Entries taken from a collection
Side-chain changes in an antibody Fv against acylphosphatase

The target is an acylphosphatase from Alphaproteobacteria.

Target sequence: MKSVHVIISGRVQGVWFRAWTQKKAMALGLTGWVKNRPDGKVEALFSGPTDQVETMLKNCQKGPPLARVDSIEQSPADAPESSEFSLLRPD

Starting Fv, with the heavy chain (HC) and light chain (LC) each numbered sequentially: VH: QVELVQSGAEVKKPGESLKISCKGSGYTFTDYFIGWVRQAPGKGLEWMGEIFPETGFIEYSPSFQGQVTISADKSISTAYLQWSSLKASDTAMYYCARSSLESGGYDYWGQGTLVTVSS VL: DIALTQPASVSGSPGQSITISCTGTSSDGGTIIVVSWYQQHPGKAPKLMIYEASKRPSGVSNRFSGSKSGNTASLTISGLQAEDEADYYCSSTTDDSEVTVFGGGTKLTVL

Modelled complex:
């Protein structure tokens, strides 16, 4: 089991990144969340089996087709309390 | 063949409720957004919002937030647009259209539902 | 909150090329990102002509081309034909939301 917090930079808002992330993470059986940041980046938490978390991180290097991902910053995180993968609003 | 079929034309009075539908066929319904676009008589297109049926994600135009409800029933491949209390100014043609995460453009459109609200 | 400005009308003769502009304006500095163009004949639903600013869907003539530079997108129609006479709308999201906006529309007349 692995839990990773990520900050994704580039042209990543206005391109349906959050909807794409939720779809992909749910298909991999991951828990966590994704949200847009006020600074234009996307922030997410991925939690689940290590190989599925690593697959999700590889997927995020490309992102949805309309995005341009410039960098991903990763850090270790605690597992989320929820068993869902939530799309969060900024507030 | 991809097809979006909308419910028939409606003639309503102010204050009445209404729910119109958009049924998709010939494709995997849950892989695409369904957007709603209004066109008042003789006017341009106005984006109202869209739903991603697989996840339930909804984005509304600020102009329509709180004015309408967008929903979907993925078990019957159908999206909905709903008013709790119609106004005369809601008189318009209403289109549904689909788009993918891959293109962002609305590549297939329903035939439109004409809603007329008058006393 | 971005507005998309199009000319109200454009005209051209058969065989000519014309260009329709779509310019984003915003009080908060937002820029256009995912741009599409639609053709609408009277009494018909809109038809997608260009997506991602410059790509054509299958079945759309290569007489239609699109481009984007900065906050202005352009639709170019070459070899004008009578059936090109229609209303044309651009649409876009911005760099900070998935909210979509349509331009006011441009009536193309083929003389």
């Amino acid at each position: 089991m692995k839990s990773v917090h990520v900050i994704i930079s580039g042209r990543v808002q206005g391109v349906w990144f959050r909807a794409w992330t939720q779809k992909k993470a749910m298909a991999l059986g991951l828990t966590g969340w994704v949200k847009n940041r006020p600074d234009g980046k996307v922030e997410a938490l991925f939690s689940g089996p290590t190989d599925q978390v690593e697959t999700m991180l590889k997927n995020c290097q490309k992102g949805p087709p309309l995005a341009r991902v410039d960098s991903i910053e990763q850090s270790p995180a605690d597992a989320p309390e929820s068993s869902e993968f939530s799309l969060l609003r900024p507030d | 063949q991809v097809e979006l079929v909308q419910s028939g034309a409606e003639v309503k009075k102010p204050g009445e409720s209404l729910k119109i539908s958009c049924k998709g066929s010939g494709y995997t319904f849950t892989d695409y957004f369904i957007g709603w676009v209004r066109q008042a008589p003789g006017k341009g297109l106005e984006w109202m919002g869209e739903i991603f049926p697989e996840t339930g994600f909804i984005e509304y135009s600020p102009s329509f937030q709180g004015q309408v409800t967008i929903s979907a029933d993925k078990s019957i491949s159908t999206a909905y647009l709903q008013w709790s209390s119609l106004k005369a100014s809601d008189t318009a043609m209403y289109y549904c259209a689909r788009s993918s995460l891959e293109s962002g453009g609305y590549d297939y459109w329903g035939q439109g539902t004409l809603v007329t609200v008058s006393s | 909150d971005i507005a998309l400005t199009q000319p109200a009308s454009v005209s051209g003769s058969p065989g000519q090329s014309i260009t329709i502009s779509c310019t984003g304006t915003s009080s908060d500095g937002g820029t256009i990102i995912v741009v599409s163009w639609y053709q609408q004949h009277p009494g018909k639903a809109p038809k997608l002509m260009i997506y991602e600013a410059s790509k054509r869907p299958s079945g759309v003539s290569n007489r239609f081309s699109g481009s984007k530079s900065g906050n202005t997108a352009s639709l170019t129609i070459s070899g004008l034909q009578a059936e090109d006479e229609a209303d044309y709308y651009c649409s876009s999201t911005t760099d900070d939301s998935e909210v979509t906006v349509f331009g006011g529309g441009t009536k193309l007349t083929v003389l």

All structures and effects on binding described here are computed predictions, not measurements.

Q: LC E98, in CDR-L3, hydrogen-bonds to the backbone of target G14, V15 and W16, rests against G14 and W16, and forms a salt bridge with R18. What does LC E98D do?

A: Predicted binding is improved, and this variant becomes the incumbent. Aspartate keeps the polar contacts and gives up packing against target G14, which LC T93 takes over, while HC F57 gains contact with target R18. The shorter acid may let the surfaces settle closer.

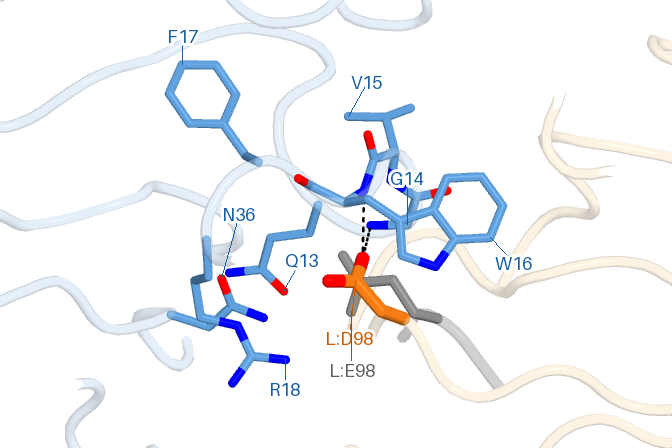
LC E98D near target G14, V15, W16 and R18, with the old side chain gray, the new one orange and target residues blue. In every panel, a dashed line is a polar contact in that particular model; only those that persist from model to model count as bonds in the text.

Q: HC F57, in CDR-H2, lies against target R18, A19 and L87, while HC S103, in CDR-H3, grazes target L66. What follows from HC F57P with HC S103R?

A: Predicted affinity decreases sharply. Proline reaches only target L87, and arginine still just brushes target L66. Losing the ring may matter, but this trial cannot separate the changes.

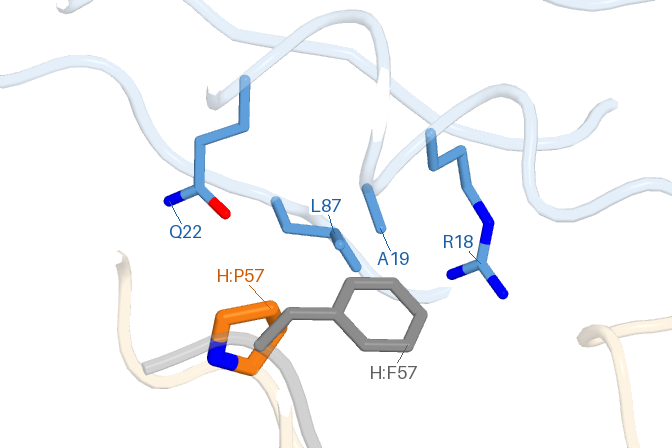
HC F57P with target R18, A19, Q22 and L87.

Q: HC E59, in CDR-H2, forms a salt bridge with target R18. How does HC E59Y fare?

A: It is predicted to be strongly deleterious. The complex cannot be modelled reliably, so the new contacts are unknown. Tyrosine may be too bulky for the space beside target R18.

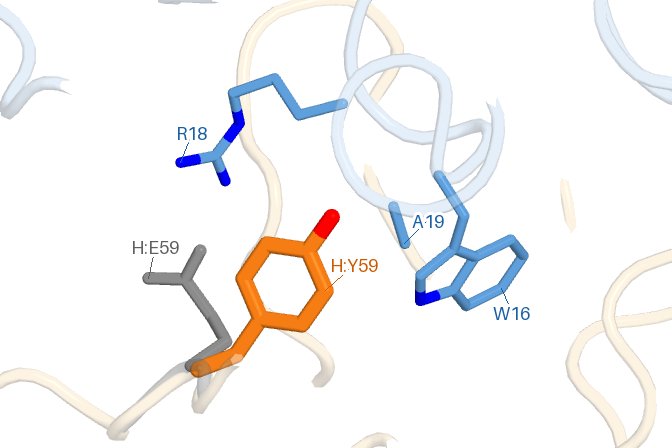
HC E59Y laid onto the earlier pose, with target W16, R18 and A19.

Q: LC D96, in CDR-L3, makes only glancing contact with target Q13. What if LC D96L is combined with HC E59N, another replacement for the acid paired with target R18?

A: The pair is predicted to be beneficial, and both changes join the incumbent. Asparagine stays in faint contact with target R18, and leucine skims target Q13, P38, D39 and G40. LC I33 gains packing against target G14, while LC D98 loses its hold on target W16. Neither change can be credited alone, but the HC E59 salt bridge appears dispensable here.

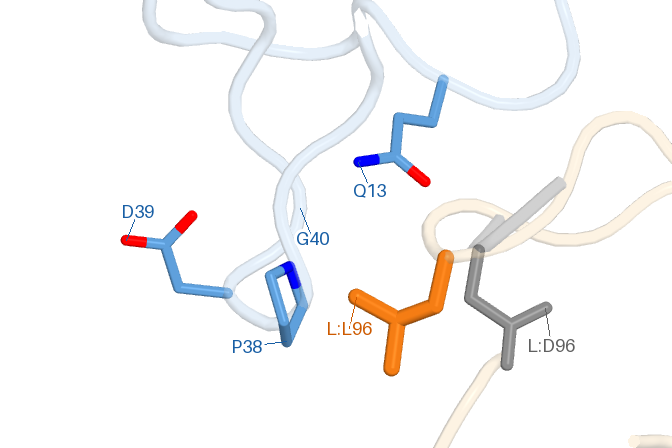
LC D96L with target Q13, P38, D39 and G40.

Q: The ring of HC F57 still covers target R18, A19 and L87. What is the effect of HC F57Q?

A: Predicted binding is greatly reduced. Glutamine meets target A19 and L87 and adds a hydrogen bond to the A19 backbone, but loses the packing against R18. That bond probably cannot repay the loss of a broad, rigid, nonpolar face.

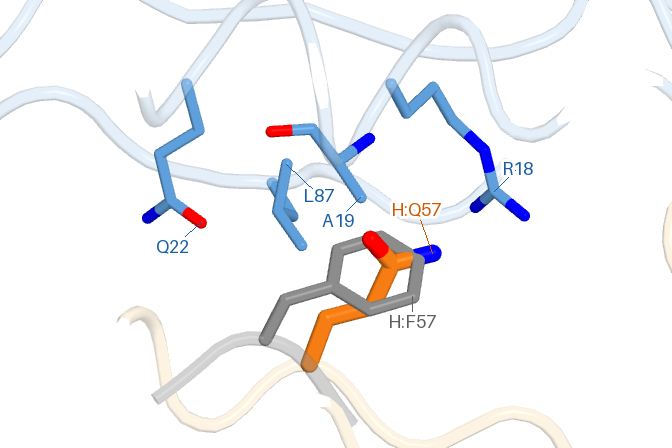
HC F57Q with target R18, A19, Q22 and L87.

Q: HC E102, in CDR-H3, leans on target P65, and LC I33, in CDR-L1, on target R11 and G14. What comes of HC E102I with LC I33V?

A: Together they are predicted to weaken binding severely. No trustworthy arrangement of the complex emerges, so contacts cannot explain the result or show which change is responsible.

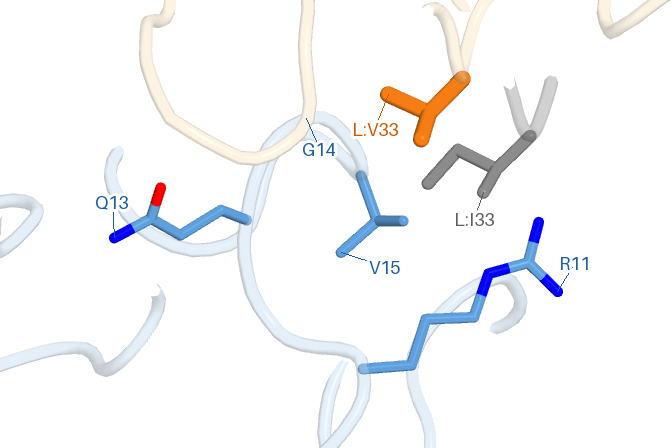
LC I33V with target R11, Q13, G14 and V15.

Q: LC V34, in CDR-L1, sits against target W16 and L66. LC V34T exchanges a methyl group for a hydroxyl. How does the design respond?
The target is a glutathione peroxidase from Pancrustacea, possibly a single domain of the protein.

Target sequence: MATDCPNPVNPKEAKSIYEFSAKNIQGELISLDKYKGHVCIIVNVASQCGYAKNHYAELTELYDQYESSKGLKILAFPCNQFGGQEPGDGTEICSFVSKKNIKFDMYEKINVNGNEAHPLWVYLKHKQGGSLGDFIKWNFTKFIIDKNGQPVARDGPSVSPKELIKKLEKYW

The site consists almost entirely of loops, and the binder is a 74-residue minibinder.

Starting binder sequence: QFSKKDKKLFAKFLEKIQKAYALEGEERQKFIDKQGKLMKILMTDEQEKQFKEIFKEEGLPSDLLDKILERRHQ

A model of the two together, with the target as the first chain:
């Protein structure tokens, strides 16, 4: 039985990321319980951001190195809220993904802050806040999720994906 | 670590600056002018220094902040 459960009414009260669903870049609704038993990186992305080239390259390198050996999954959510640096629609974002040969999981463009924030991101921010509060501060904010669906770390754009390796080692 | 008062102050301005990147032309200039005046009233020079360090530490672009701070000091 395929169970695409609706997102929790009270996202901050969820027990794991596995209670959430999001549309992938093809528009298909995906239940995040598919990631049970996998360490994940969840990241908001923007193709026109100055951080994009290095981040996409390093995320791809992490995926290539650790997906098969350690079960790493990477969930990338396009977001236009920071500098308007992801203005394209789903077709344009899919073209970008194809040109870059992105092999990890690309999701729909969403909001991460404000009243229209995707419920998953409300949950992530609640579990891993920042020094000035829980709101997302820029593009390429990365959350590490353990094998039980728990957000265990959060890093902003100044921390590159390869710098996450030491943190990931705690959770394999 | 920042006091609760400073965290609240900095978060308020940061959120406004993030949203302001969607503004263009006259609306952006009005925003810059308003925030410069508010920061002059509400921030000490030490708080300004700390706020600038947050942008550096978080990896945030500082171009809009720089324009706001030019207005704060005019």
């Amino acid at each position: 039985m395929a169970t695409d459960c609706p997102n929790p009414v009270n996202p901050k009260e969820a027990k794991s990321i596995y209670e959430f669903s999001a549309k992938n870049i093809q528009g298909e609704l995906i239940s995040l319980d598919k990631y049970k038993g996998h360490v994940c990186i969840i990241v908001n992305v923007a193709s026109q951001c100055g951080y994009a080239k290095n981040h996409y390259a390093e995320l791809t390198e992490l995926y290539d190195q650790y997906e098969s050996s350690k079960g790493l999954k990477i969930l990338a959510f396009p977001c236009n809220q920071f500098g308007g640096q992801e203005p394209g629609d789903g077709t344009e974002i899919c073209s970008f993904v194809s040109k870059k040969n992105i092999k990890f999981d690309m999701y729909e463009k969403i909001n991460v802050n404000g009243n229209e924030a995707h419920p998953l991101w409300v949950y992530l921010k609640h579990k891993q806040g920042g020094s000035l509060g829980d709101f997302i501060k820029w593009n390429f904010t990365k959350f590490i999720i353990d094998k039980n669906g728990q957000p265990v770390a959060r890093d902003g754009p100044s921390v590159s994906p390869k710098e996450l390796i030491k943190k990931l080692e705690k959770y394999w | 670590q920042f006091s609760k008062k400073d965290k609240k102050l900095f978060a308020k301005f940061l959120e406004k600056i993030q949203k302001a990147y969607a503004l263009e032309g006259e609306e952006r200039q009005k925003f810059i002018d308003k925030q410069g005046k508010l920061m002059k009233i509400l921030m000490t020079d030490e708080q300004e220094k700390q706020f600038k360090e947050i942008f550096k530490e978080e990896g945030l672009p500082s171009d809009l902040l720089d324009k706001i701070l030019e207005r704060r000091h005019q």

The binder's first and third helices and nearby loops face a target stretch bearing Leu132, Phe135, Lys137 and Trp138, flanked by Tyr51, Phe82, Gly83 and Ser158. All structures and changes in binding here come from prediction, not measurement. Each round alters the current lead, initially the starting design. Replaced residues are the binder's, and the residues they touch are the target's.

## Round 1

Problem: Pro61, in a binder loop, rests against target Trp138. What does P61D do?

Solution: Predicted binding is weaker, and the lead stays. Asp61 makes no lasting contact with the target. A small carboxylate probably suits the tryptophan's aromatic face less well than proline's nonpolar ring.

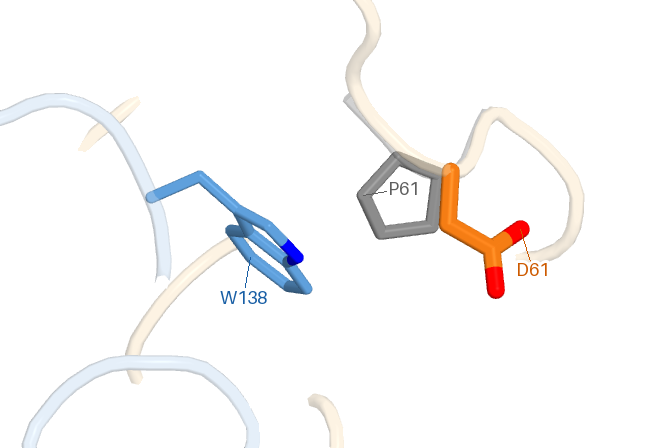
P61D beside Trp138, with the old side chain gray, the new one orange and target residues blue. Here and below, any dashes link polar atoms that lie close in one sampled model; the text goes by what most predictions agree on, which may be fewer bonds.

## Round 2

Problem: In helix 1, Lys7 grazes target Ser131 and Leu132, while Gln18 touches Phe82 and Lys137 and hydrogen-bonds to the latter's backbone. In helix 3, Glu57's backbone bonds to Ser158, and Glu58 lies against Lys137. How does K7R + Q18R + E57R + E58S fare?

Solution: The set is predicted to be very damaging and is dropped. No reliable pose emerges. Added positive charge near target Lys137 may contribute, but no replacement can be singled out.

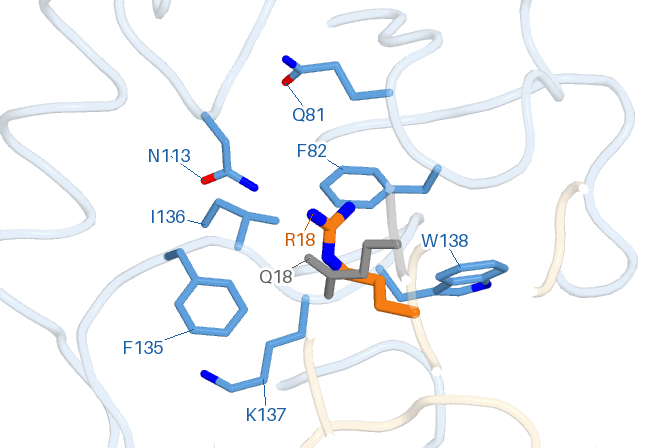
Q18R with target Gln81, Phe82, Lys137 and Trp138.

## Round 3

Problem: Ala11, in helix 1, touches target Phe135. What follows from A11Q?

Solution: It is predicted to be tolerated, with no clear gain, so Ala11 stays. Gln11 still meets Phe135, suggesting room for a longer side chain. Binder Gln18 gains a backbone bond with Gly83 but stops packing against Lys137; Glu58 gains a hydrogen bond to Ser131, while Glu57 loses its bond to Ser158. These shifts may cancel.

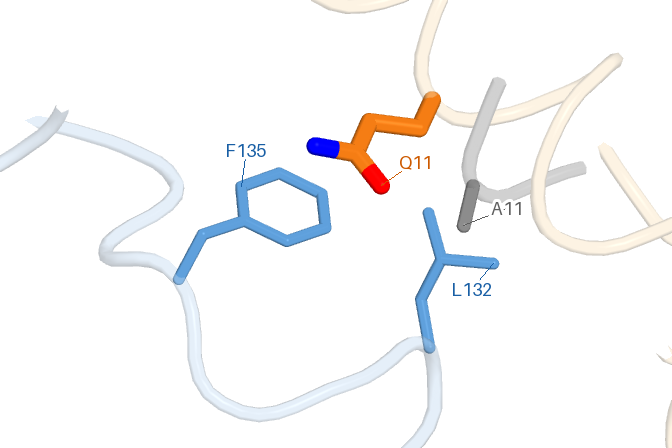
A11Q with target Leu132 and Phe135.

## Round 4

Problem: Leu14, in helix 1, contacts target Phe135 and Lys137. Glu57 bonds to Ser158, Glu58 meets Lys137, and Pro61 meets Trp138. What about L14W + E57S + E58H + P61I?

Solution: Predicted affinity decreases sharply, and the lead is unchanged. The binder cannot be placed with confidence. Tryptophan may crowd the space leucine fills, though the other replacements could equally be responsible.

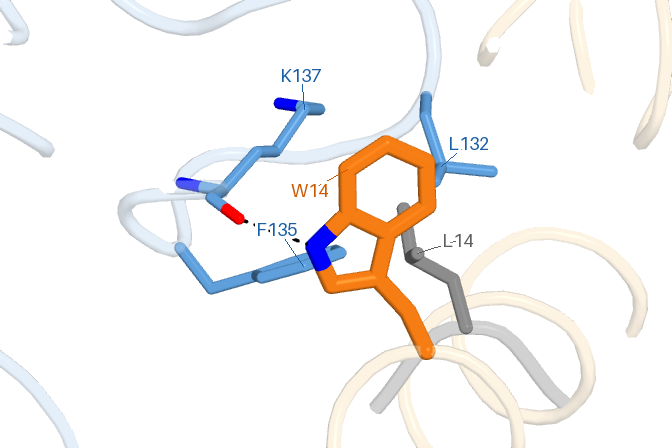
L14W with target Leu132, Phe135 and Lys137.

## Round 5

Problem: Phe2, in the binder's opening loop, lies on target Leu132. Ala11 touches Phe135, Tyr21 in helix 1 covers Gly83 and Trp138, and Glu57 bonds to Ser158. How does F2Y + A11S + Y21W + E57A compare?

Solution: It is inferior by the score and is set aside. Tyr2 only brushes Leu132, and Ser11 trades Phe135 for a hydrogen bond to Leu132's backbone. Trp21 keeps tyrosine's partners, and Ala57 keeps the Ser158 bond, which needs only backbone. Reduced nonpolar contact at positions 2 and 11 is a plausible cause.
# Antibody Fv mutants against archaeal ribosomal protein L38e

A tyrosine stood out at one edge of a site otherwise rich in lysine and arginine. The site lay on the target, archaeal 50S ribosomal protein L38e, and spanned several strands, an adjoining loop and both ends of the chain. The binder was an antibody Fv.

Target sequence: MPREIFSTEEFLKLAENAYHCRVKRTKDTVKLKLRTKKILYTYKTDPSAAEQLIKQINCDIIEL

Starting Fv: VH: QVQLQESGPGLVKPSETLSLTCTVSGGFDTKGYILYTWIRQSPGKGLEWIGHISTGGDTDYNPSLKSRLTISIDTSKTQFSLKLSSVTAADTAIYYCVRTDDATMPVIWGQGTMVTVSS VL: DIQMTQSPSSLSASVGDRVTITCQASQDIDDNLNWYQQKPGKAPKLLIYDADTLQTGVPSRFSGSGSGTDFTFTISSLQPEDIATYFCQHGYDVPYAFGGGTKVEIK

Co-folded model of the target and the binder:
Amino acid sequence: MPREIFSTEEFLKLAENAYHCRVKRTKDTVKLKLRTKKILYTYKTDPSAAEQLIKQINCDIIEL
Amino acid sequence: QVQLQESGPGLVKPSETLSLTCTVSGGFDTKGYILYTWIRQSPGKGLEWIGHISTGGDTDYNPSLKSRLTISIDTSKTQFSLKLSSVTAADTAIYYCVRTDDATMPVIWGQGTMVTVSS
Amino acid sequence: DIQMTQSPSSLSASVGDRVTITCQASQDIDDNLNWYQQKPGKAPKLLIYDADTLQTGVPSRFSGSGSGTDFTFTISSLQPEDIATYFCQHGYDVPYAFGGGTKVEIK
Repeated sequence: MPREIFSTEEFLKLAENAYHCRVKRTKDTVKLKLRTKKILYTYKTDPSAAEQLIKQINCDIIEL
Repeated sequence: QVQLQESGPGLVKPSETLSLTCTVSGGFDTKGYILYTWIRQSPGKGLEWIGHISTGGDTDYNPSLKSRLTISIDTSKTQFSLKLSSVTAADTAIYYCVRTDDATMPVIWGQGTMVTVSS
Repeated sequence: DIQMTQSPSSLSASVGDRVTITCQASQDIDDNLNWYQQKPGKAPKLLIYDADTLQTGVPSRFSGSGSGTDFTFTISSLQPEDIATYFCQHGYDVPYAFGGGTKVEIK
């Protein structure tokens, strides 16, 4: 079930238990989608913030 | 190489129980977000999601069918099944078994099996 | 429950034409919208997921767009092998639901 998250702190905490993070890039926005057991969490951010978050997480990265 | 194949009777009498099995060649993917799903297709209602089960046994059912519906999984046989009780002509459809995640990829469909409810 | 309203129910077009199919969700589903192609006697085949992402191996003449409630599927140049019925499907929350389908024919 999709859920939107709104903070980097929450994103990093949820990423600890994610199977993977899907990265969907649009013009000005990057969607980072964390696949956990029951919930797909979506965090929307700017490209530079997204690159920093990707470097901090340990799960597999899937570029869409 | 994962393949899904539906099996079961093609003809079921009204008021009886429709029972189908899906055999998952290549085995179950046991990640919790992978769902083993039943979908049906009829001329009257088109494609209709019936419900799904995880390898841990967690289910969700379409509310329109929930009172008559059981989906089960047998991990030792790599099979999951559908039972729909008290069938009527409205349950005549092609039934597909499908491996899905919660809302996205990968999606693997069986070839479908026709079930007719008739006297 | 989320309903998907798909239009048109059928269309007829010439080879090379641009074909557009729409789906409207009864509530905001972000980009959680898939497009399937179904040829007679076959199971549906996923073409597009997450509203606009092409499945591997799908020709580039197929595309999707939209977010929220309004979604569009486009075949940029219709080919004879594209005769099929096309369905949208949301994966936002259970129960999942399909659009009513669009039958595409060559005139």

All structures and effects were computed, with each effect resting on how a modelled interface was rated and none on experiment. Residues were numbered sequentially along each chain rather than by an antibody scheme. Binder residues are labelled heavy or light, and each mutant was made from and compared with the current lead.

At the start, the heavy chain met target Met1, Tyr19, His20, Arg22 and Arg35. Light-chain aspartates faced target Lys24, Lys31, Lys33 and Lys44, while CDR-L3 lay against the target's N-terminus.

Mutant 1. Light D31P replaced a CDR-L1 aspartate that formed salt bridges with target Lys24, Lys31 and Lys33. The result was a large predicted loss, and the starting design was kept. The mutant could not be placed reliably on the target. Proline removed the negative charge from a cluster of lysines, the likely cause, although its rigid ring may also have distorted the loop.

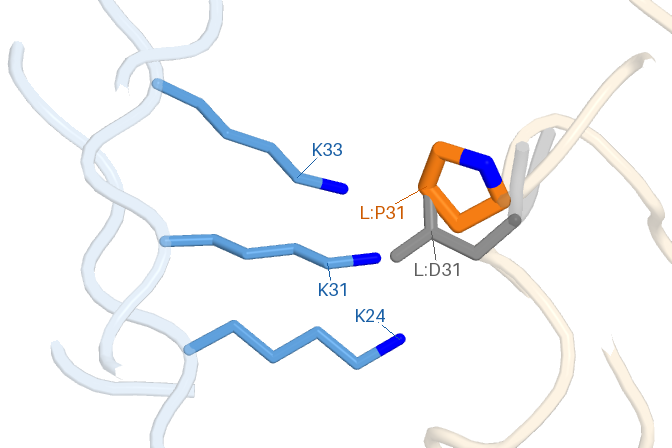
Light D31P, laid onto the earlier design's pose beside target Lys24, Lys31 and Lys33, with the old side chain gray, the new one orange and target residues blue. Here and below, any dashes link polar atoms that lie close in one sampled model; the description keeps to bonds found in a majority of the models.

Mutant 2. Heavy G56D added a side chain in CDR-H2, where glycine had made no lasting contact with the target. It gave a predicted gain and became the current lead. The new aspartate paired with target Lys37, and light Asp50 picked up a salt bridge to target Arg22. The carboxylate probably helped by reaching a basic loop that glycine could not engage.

> _WHAT THE EXERCISE ASKS_: The output should be exactly the lines above from the line containing "A11Q with target Leu132 and Phe135." to the line containing "Problem: Leu14, in", inclusive, with no other lines.

> _REPLY TO THE TASK_:
A11Q with target Leu132 and Phe135.

## Round 4

Problem: Leu14, in helix 1, contacts target Phe135 and Lys137. Glu57 bonds to Ser158, Glu58 meets Lys137, and Pro61 meets Trp138. What about L14W + E57S + E58H + P61I?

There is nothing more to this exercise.